De rechtbank acht, conform het advies van de psychiater, oplegging van de maatregel TBS met voorwaarden noodzakelijk. Eerdere behandelingen van verdachte hebben niet tot gedragsverandering geleid. Oplegging van de maatregel is vanuit het oogpunt van het terugdringen van het recidivegevaar en de bescherming van de maatschappij noodzakelijk.
Aan de wettelijke eisen voor het opleggen van de maatregel van TBS met voorwaarden is voldaan, nu bij verdachte tijdens het begaan van de feiten een ziekelijke stoornis van de geestvermogens bestond, de door verdachte begane feiten misdrijven zijn die zijn genoemd in artikel 37a, eerste lid onder 1, Sr, en de veiligheid van anderen, dan wel de algemene veiligheid van personen het opleggen van deze maatregel eist.
De rechtbank zal ter bescherming van de veiligheid van anderen dan wel de algemene veiligheid van personen of goederen voorwaarden stellen betreffende het gedrag van verdachte. Daarbij zal de rechtbank ten aanzien van die voorwaarden de adviezen van de gedragsdeskundigen en de reclassering volgen en aan verdachte die voorwaarden opleggen. Verdachte heeft zich bereid en gemotiveerd verklaard deze voorwaarden na te leven. De rechtbank zal het contactverbod voor alle in deze strafzaak naar voren komende slachtoffers opleggen, te weten: [slachtoffer 1] , [slachtoffer 2] , [slachtoffer 3] , [slachtoffer 4] en [slachtoffer 5] .
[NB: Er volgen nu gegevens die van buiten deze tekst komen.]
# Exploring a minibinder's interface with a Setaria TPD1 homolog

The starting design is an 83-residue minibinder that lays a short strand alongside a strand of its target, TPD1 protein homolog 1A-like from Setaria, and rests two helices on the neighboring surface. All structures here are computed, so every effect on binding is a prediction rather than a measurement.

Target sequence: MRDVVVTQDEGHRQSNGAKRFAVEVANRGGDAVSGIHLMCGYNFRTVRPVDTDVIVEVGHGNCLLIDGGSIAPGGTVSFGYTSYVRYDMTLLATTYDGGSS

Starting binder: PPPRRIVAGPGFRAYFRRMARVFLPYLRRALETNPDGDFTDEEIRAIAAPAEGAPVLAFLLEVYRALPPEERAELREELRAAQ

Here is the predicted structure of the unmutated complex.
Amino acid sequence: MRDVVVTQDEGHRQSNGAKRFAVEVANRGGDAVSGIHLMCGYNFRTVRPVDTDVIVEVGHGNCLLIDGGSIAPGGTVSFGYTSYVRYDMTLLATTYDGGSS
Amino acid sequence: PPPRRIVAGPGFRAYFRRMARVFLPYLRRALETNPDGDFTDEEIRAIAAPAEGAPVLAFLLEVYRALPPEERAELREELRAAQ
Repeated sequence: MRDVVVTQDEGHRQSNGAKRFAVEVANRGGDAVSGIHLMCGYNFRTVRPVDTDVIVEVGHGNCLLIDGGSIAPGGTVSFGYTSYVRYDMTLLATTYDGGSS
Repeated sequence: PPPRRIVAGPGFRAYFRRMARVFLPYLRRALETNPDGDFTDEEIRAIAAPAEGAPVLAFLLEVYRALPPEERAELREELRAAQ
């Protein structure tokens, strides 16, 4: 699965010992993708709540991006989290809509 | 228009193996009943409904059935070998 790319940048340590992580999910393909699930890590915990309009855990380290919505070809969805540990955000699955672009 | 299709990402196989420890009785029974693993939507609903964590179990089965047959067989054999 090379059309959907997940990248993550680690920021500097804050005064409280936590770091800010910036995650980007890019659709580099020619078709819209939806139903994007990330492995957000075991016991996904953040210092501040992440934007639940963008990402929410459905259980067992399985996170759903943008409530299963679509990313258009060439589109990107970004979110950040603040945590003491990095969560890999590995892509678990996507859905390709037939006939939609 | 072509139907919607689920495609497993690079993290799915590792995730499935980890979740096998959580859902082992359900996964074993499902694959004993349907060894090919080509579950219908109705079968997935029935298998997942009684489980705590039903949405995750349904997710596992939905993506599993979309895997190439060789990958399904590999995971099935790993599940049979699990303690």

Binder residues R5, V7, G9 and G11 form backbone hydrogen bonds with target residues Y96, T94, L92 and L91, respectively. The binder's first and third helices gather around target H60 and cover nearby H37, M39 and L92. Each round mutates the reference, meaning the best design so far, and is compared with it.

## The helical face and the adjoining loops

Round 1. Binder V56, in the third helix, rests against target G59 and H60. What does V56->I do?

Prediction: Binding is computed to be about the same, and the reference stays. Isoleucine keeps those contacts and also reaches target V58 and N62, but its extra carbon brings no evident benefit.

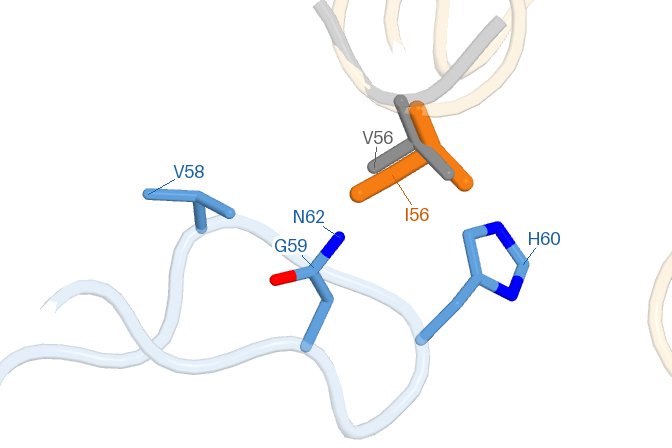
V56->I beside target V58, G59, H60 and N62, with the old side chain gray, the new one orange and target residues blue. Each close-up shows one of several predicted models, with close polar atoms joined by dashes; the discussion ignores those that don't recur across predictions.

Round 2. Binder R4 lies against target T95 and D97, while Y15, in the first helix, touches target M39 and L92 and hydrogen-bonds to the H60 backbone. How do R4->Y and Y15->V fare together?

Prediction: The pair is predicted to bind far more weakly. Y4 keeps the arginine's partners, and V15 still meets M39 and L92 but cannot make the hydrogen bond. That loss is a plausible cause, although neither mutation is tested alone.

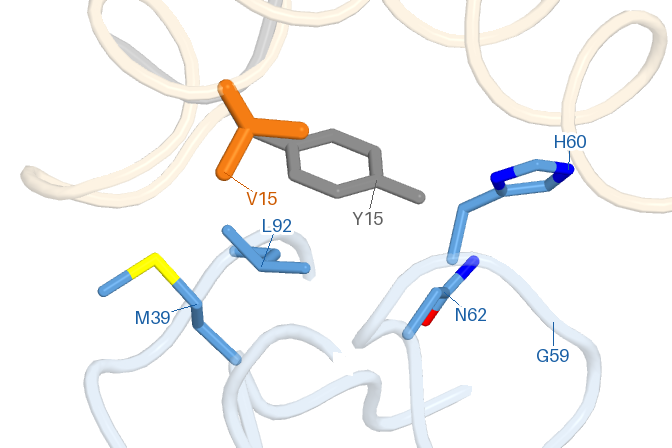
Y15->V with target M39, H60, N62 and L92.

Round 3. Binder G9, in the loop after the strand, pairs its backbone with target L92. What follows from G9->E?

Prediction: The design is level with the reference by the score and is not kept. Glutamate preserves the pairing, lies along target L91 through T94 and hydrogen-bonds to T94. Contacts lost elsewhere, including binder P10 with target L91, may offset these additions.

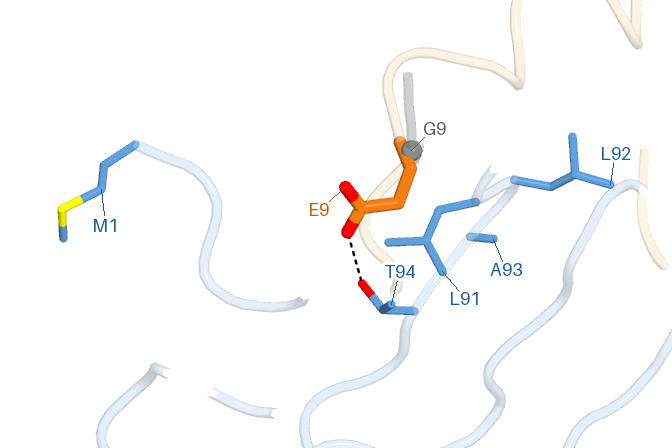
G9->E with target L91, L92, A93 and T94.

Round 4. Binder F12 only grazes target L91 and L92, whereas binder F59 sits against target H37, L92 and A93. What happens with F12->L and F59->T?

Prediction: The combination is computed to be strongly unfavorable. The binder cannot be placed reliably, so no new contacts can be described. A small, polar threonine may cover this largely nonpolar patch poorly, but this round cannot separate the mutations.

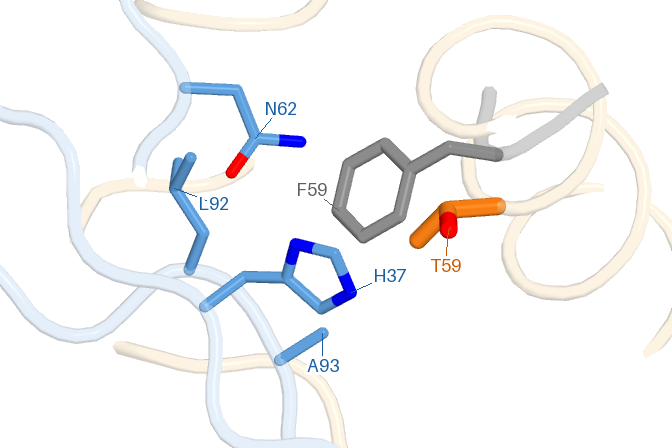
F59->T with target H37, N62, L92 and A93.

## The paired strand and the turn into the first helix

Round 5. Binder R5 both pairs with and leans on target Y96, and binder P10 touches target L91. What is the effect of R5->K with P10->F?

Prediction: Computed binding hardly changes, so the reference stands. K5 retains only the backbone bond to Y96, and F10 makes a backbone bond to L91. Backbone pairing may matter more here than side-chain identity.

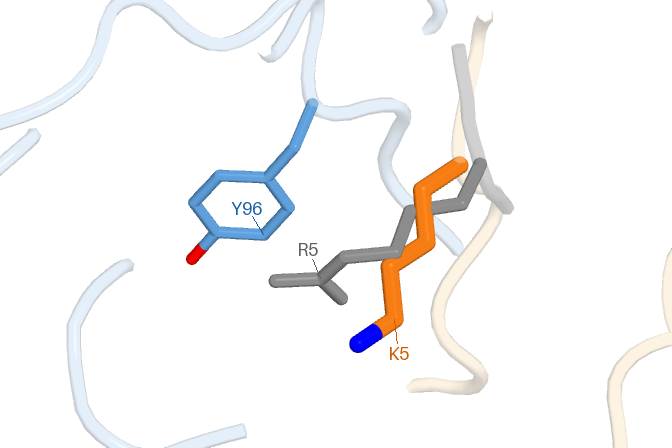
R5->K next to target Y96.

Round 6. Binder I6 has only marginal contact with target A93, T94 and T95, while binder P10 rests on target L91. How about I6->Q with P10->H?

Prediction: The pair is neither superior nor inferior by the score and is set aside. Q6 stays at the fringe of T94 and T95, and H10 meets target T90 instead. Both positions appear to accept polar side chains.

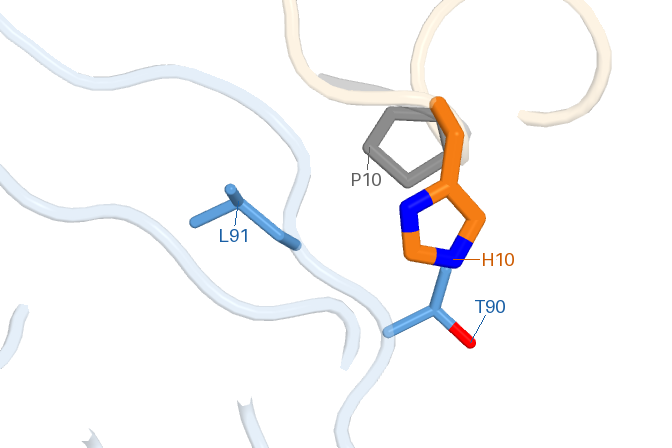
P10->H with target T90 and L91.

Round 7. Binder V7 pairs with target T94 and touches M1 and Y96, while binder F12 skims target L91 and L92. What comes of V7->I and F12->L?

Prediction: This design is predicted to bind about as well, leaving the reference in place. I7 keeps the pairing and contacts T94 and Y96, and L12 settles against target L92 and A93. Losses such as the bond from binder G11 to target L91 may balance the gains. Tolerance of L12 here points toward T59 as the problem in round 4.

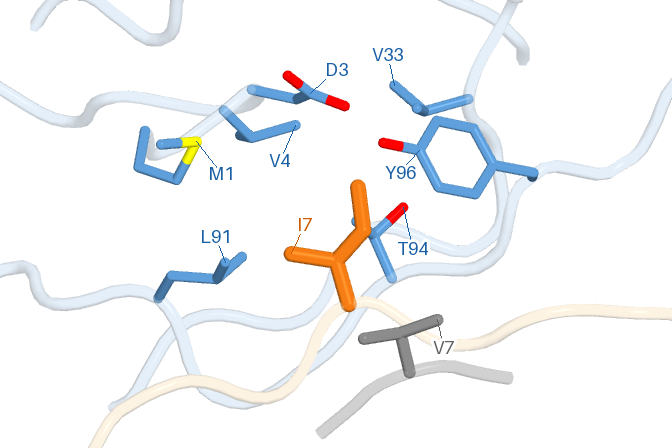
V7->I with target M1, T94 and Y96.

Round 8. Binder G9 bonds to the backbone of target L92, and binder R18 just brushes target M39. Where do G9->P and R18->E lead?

Een door de officier van justitie ingediend verzoek tot het verlenen van een rechterlijke machtiging dat eveneens op 30 november 2021 is behandeld, zal bij beslissing van heden worden afgewezen omdat onder meer onduidelijk is of verdachte in het kader van die machtiging binnen een termijn van vier weken klinisch kan worden opgenomen.
Dadelijk uitvoerbaar.
Gelet op de noodzaak van behandeling en het gevaar voor recidive zal de rechtbank bevelen dat de TBS met voorwaarden dadelijk uitvoerbaar is.